Georges Perrin, dans le Journal de Genève du 21 juillet 1969, quelques heures avant le premier alunissage:

[…] Le 16 juillet 1969 l’équipage de la capsule Apollo-11 est lancé en direction de notre satellite avec mission d’y poser le pied – et d’en revenir, mais au moment où j’écris ces lignes, le programme entier n’est pas encore accompli. […]

Les tentatives les plus audacieuses et les succès les plus spectaculaires devraient […] nous stimuler. Non point pour nous inciter à nous élever au-dessus de nos possibilités, mais pour nous engager à développer au maximum toutes nos facultés.

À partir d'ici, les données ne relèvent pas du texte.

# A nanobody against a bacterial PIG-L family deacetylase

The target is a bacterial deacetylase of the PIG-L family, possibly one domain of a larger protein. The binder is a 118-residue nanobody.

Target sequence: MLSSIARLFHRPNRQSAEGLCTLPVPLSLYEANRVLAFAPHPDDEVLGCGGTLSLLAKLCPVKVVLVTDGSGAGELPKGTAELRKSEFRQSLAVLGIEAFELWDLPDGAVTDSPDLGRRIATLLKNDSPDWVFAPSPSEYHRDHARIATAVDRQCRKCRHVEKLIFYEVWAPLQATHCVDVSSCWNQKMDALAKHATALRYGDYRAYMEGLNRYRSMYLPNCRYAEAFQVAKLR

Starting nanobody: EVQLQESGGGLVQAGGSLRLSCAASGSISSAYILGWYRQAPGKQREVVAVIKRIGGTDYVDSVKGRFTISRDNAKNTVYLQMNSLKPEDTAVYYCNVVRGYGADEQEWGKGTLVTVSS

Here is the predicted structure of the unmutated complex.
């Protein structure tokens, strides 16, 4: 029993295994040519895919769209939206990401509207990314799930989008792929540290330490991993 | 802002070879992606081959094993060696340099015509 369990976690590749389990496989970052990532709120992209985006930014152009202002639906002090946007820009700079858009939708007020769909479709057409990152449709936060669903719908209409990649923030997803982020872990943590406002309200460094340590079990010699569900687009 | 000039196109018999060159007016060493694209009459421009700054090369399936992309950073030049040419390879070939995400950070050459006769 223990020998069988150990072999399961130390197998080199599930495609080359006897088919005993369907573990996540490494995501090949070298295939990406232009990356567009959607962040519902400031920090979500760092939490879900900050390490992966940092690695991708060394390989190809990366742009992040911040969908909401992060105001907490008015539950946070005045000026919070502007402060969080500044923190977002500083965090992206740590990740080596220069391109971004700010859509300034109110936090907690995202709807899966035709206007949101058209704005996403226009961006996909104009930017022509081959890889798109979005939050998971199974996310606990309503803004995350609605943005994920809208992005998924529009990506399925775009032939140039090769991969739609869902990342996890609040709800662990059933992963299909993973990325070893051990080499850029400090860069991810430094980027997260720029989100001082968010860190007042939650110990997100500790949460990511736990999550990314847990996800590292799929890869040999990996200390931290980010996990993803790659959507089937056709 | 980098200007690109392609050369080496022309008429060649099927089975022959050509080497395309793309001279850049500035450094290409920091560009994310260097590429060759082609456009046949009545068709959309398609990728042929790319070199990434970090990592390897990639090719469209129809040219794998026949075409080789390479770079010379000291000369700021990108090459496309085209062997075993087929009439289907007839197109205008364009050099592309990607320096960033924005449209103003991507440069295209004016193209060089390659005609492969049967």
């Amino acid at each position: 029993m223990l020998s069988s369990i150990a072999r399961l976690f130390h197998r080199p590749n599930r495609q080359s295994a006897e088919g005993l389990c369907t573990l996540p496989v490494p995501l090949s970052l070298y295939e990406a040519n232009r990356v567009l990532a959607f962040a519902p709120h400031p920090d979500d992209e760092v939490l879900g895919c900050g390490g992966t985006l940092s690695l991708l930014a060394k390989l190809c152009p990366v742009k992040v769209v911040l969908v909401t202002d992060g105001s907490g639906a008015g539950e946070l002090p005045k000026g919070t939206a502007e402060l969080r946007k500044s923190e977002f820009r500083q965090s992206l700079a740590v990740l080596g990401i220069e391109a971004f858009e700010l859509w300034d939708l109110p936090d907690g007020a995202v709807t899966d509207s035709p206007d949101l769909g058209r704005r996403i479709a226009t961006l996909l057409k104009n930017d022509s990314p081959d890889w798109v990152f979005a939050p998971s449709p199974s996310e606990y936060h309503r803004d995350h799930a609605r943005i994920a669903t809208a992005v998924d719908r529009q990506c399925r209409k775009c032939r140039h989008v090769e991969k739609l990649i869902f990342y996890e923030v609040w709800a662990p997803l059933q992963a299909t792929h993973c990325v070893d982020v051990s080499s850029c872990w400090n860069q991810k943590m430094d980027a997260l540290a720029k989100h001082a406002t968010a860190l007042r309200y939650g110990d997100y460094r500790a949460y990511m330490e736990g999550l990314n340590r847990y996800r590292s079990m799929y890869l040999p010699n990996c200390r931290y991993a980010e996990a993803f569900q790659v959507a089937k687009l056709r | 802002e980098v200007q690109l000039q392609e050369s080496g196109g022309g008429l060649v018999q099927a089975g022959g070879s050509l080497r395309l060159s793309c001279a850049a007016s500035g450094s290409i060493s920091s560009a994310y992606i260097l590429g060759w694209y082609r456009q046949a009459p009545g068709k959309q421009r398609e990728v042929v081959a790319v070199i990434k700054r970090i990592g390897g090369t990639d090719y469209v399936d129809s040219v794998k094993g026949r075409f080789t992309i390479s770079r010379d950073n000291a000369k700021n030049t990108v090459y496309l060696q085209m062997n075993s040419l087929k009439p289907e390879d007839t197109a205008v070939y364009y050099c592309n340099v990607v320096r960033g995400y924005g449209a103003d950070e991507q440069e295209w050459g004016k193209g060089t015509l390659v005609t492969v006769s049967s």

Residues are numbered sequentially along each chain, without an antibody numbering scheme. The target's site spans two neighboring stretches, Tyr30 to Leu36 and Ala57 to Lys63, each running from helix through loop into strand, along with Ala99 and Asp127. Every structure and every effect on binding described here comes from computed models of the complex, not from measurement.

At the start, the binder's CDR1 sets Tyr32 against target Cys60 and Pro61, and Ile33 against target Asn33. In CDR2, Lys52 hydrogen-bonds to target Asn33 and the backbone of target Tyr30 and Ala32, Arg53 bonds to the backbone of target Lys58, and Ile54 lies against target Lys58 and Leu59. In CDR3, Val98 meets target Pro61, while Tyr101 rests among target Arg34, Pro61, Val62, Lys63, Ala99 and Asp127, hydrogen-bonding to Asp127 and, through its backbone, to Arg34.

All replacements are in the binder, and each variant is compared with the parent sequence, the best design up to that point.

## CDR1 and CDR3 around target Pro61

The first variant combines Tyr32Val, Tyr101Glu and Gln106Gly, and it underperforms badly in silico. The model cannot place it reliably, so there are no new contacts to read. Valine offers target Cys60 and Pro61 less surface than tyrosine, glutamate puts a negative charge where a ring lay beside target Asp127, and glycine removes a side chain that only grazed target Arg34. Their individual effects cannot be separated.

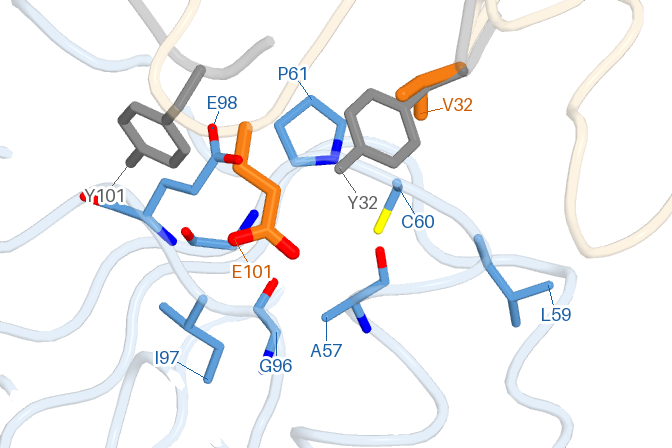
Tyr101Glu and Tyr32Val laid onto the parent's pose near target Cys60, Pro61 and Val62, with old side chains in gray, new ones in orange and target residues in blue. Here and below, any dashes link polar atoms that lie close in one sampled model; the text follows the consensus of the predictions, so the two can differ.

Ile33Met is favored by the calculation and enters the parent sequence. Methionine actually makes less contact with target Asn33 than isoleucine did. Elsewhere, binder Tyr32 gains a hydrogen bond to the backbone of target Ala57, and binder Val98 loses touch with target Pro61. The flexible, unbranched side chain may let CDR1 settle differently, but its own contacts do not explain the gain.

La conquête de la Lune ou d’autres planètes n’abolira jamais les domaines combien plus modestes où l’intelligence de la pensée de l’homme, son esprit de recherche et d’invention trouveront à s’exercer, et à des fins essentielles à la vie harmonieuse de son semblable ou à celle d’une communauté, quels que soient son caractère et son étendue. En d’autres termes et même si, ce que chacun souhaite, Armstrong, Aldrin et Collins nous ramènent quelques échantillons du sol lunaire, la Suisse aura toujours un plus grand besoin de savants et de chercheurs, mais aussi de techniciens, d’une jeunesse capable d’assurer la relève des «cadres», enfin de travailleurs hautement qualifiés.

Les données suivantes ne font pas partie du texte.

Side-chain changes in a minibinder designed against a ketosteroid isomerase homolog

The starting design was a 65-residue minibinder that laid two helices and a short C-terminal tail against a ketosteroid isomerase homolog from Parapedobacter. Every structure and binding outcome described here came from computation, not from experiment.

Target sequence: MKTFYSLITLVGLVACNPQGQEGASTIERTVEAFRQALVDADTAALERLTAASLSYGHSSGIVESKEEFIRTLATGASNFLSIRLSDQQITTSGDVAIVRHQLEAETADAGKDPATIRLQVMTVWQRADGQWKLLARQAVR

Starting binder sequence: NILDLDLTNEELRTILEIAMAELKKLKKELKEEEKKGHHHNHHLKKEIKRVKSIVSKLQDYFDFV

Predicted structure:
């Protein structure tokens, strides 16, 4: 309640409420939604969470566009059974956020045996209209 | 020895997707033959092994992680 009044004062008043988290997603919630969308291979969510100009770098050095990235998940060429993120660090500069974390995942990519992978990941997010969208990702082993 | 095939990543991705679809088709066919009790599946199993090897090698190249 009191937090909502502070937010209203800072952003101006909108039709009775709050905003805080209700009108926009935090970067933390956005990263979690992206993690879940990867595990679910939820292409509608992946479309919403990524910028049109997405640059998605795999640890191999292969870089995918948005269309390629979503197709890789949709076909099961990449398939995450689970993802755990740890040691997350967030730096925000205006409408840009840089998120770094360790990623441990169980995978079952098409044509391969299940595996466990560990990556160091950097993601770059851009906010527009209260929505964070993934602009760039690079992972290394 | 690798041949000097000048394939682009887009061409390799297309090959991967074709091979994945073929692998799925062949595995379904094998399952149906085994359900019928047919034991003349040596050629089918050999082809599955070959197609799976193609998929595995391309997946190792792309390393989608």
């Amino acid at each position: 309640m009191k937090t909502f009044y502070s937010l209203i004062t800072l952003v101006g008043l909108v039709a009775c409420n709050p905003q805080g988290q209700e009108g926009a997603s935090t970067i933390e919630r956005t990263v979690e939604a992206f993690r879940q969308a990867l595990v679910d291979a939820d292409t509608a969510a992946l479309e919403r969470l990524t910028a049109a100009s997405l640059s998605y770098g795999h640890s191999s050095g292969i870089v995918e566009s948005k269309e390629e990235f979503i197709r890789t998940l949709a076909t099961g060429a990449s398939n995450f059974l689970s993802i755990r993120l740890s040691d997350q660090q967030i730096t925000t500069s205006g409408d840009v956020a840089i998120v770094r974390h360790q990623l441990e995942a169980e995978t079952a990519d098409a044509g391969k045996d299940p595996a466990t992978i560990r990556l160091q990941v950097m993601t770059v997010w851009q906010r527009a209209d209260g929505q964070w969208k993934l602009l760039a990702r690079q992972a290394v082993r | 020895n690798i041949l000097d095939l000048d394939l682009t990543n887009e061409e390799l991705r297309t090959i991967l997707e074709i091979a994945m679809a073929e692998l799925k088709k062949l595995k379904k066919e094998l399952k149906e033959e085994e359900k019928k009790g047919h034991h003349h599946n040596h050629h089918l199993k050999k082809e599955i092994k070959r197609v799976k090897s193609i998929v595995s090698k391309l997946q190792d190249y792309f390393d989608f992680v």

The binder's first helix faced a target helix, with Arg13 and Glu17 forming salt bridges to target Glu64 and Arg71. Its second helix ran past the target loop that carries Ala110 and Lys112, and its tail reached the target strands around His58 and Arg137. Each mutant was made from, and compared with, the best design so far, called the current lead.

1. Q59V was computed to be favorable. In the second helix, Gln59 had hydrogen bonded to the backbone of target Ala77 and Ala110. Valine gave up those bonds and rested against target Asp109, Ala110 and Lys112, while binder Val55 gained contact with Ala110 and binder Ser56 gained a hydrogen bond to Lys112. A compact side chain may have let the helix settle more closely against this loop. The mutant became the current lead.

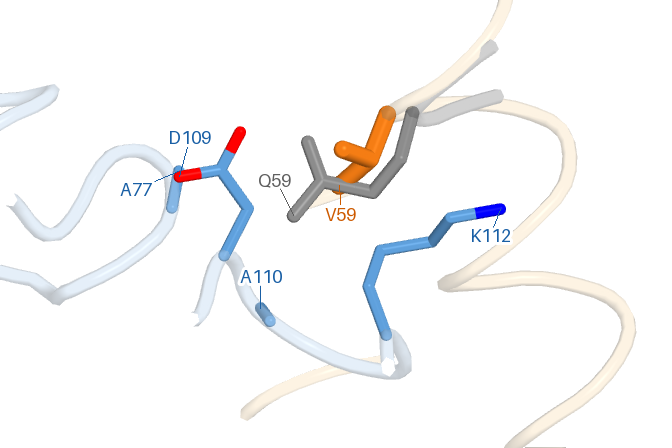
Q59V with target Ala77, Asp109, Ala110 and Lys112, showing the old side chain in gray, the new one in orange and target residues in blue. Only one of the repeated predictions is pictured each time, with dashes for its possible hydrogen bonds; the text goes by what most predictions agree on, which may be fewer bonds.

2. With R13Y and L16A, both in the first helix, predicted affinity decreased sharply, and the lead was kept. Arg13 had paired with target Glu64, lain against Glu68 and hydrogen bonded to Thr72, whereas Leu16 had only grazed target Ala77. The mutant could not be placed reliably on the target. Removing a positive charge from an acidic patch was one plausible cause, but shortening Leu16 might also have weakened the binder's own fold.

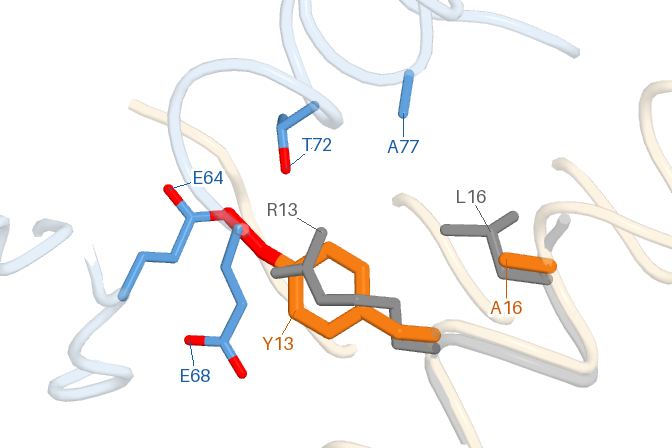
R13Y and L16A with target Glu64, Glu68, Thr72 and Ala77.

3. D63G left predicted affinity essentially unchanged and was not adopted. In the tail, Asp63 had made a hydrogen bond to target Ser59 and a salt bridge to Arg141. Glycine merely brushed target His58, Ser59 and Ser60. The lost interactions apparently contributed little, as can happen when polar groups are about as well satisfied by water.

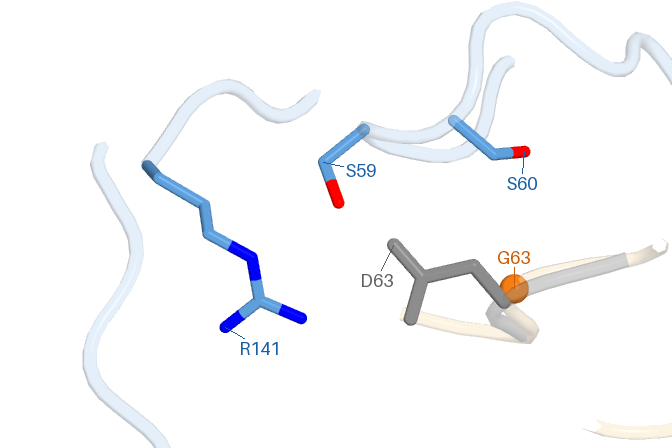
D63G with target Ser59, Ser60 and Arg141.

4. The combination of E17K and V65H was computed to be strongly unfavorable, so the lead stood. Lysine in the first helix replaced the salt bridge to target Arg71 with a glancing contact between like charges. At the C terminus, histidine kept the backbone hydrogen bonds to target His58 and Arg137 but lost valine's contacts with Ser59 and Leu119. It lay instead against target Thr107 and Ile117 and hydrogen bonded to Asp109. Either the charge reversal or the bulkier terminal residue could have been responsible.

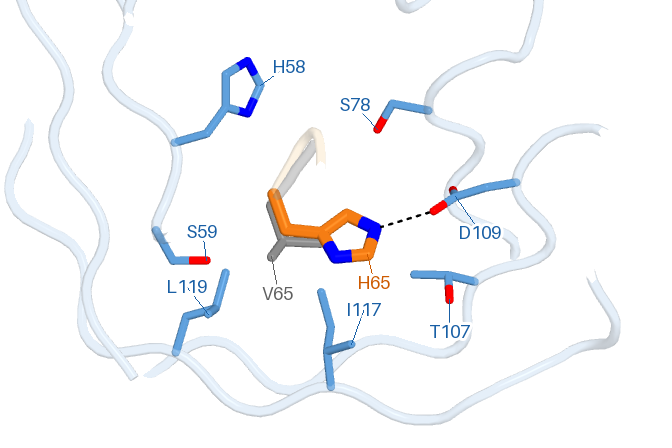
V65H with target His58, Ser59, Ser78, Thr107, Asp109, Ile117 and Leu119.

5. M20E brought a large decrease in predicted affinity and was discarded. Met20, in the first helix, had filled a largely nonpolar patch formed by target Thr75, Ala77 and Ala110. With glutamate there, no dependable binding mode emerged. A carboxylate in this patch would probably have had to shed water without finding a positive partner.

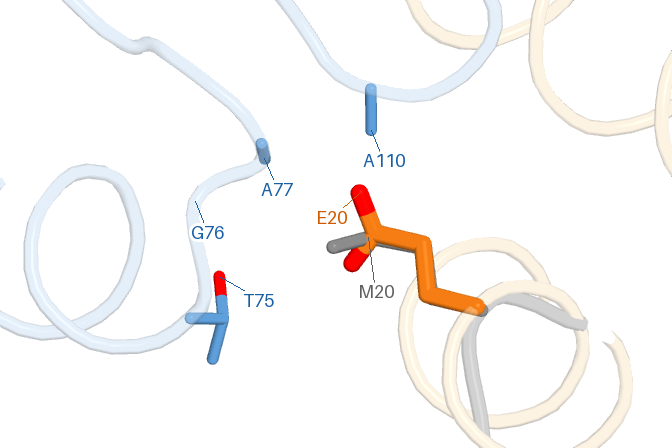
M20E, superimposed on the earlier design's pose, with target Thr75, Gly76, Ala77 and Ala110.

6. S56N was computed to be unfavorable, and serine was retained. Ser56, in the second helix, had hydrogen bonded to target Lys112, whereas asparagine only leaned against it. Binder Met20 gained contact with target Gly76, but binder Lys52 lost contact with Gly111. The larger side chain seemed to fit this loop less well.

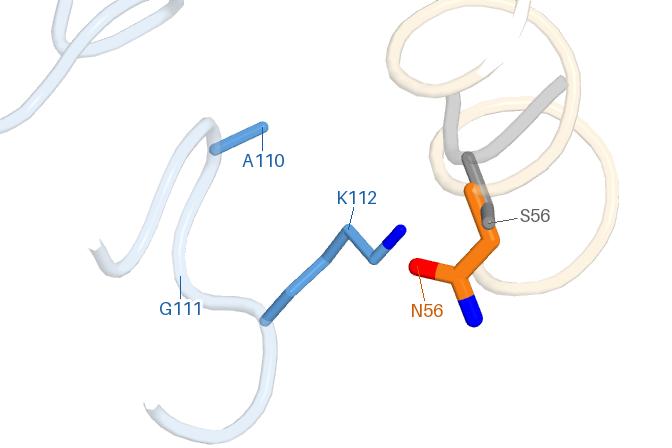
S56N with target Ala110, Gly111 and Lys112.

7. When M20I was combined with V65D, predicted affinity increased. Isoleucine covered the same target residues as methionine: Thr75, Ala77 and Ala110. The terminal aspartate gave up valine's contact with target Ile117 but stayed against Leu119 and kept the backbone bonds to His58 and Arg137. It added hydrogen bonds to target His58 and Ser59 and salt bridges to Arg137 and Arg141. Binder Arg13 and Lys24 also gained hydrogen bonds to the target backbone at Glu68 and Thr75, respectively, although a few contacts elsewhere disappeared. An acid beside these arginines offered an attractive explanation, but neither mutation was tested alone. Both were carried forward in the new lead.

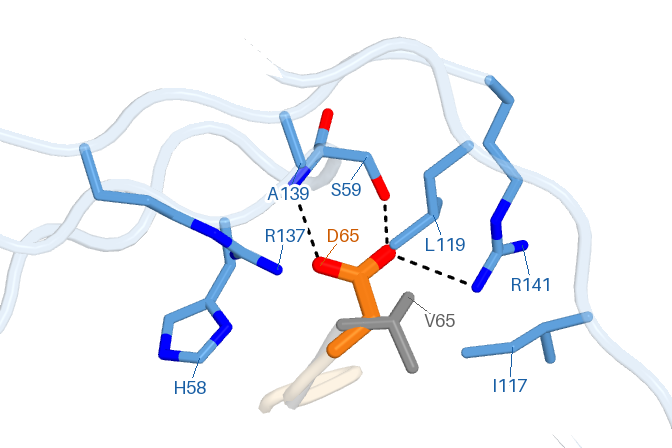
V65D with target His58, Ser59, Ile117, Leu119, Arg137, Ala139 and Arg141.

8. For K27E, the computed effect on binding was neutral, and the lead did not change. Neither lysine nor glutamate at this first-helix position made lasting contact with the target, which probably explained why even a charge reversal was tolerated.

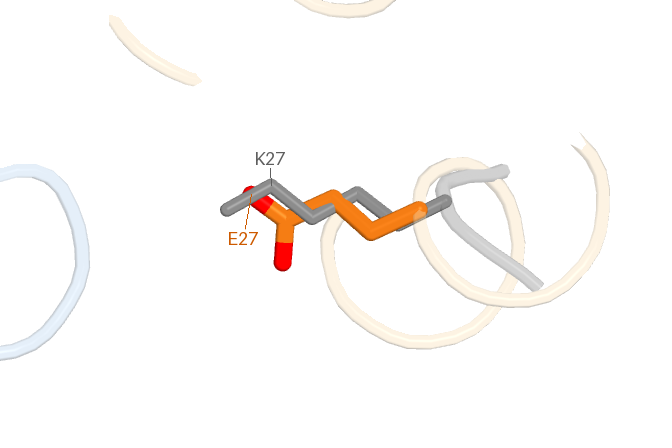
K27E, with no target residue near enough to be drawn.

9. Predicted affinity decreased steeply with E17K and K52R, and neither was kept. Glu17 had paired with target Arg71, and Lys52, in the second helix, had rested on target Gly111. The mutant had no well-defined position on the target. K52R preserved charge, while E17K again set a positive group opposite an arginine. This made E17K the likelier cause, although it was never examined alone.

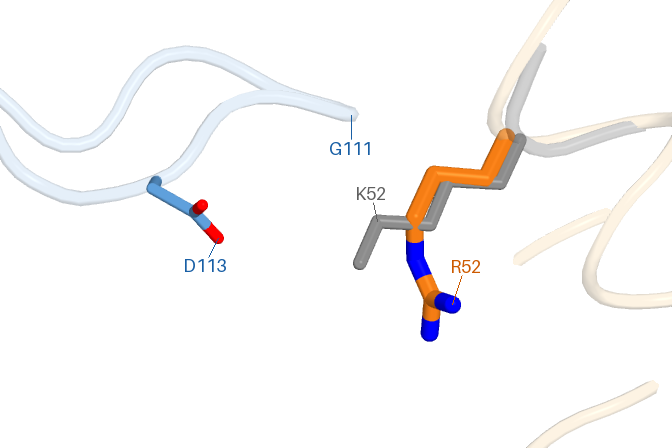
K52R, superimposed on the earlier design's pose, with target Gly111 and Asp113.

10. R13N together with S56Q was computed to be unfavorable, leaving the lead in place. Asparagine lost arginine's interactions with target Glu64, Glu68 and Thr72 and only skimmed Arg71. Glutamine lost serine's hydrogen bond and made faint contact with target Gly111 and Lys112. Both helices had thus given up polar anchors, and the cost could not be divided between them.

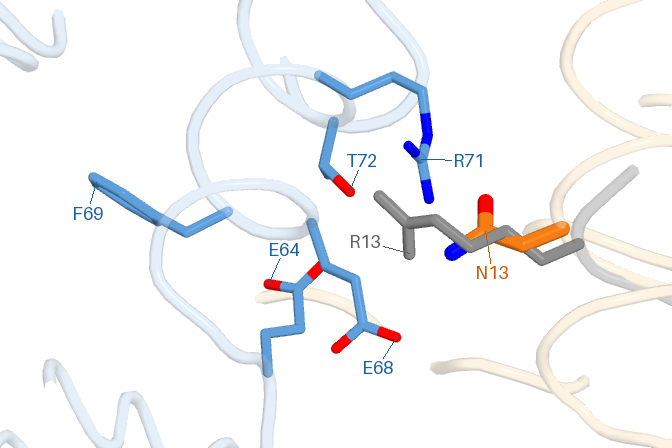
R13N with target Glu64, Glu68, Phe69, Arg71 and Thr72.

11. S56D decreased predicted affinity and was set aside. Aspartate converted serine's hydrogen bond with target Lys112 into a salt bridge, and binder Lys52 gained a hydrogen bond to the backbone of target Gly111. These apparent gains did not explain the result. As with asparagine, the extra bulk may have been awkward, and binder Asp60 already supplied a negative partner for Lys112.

Jacques Pilet, dans Le Nouveau Quotidien du 7 décembre 1992, au lendemain du rejet, par les Suisses, du traité sur l’Espace économique européen:

«La Suisse s’accroche au rêve de la voie solitaire. Durement frappée par la récession, elle décide souverainement de se priver des avantages du grand marché européen. Ce vote plonge notre pays dans un isolement d’une extrême gravité. La dégringolade économique va se poursuivre. Le chômage va exploser et les tensions sociales s’accroître. Les mois d’incertitudes et de tâtonnements diplomatiques qui s’annoncent feront mal.

Cela dit, il n’est pas question pour nous, Romands, qui avons si clairement dit notre volonté d’ouverture, de céder au découragement. […]

Dans deux, dans trois ans ou plus, le peuple suisse devra se prononcer une nouvelle fois. D’ici là, une majorité favorable à ce grand pas peut se former. […] Politiquement, les esprits vont aussi évoluer. […]

En quelques mois, en quelques semaines même, un grand chemin a été parcouru. Un Suisse sur deux a dit oui. La dynamique est engagée. Fonçons. Nous serons tous, Alémaniques, Tessinois et Romands, au rendez-vous. […]

Ce dimanche, il y a […] une raison de se réjouir, une raison de fierté même: le vote massif et unanime des Romands en faveur de l’ouverture. Leur personnalité, leur vision et leur génie propres s’affirment de façon plus claire que jamais. Ils ont un projet. Et ils y puiseront une grande force. Car il nous en faudra pour […] faire face au gros temps qui se lève.»